Learn how to find guests for your podcast episodes that will amplify your message and grow your audience.
It’s no secret that an engaging guest can make or break your podcast episode. As the former director of agency marketing at 5by5, Grant Jenkins has learned how to identify what makes a person the right fit for a podcast and how they can work to grow your audience.
“The challenge is to give enough where it’s accessible, its executable and its relatable,” said Jenkins. “Because you want to engage the audience with that, but you also want to attract new listeners and take some risks in that space.”
In this episode of Brandcasting, Jenkins guides us through choosing guests that connect with the audience, how to pitch your branded podcast and the many ways to prepare for the interview.
Building on your network
When selecting your guest, you certainly want to look for someone engaging, entertaining, and knowledgeable about the topic you’re pursuing. But, Jenkins says you also should look at how the guest can grow your audience and expand your reach.
“Part of it is about reach and you do want guests that bring an audience. Because part of the goal is not just to speak to your natural audience and who you already have on board,” said Jenkins. “But who does that person bring to the table that can be a part of the larger conversation that you’re wanting to create?”
Believe it or not, the first place to look is your own address book. By inviting guests with whom you already have an established relationship, your podcast conversations will feel connected and comfortable.
“That dynamic that is created on a podcast with someone you already have an existing relationship with, that’s going to be very different than someone you’re just engaging with for the first time, so that’s going to add a layer.”
That’s not to say you can’t reach out to those dream guests who are experts in what you’re discussing. In fact, Jenkins recommends finding a healthy combination of experts and everyday people.
Finding this balance will allow your podcast episodes to deliver content that’s both authoritative and aspirational, but also practical and relatable, says Jenkins.

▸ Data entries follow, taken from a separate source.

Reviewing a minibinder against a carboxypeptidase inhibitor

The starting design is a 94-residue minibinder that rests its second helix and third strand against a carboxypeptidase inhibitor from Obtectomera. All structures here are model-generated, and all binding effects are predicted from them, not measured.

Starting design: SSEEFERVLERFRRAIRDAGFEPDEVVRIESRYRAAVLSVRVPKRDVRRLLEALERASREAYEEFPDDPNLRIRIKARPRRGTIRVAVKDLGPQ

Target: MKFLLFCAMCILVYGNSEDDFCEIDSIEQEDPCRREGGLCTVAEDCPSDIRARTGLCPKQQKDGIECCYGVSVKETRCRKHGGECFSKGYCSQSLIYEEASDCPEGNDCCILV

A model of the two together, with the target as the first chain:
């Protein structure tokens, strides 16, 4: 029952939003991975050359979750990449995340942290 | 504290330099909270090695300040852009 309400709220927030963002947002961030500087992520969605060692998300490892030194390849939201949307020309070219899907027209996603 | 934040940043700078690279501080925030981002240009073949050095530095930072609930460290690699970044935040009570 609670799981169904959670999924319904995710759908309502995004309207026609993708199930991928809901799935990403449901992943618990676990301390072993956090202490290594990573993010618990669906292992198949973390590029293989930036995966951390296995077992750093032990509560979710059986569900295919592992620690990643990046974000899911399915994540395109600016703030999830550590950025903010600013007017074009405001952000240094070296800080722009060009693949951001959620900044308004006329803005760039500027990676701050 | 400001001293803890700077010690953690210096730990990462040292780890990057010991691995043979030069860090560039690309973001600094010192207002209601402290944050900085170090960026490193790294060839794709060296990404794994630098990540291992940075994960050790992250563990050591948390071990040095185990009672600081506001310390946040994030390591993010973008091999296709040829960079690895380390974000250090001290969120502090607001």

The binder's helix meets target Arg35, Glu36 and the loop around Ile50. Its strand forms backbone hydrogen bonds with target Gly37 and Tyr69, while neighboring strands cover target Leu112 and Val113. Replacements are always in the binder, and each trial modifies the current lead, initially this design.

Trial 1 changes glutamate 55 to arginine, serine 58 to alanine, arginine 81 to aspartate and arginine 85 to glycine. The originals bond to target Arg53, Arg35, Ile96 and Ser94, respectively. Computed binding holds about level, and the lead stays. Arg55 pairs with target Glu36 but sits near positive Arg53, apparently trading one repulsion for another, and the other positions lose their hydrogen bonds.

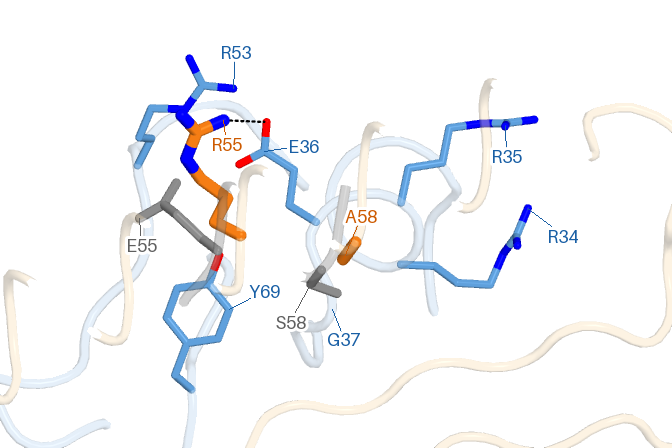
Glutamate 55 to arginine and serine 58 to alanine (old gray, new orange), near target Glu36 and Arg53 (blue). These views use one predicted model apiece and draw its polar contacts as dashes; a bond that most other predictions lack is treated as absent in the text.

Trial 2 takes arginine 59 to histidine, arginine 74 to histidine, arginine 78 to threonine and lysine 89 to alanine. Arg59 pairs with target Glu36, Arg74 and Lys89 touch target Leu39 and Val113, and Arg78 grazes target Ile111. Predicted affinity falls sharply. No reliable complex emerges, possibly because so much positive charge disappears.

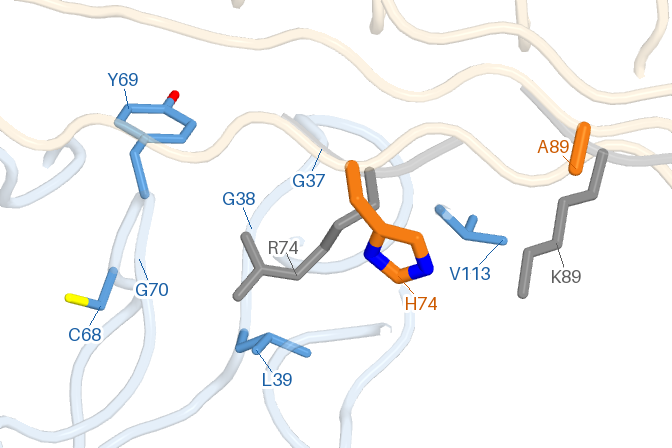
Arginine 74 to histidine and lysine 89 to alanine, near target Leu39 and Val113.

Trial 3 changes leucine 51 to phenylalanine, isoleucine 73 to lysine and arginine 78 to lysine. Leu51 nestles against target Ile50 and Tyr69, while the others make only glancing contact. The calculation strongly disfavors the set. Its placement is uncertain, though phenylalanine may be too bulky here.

“Give me something I can aspire to and dream for, but also give me something I can walk away and do right now.”
Pitching your podcast
So, you find the perfect guest, but how do you pop the question? Each invite you send should be well-researched, persuasive and intentional, says Jenkins.
The first step is providing your potential guest with context. A successful pitch gives guests a good sense of who you are, what your podcast is about and some statistical information on your audience.
“Any stats on the reach and who you know is listening,” said Jenkins. “If it’s a brand new show, obviously you’re not going to have that data, but you can give some sort of historical data: give social media numbers, give information on ‘Has there been a book? ‘Has there been a show?’ ‘Has there been coverage in the media?’”
Once you provide clarity on your podcast content, begin to establish your expectations for the guest. Give them a sense of exactly what you’re asking of them.
“What will you be talking about? How long will the interview take? Is it going to be on the phone? Over Skype? Zencastr?” said Jenkins. “Create those parameters so they know what to expect.”
Perhaps most importantly, you should let them know why they’re a great fit for the show. No pitch is complete without explaining what value you see in the potential guest and why you want them.
“Help them connect those dots between their voice and your audience. And why it’s really important that they come on your show.”
Preparing for the interview
Before you sit down for the interview with your guest, you want to make sure you’re doing everything you can to value their time.
That means making sure your questions are well-researched and informed, so you can have a worthwhile and engaged conversation.
“Do some homework. Don’t just ask super surface questions,” said Jenkins. “What is an angle I can take with this guest that can really give me some unique content?”
You’ll also want to provide your guest with some basic information on how to best execute the interview. Jenkins recommends giving a bullet point list with reminders to find a quiet place, silence their phone and your contact information in case they run into any issues.
“Give them the tools to be successful. Set your guest up to win.”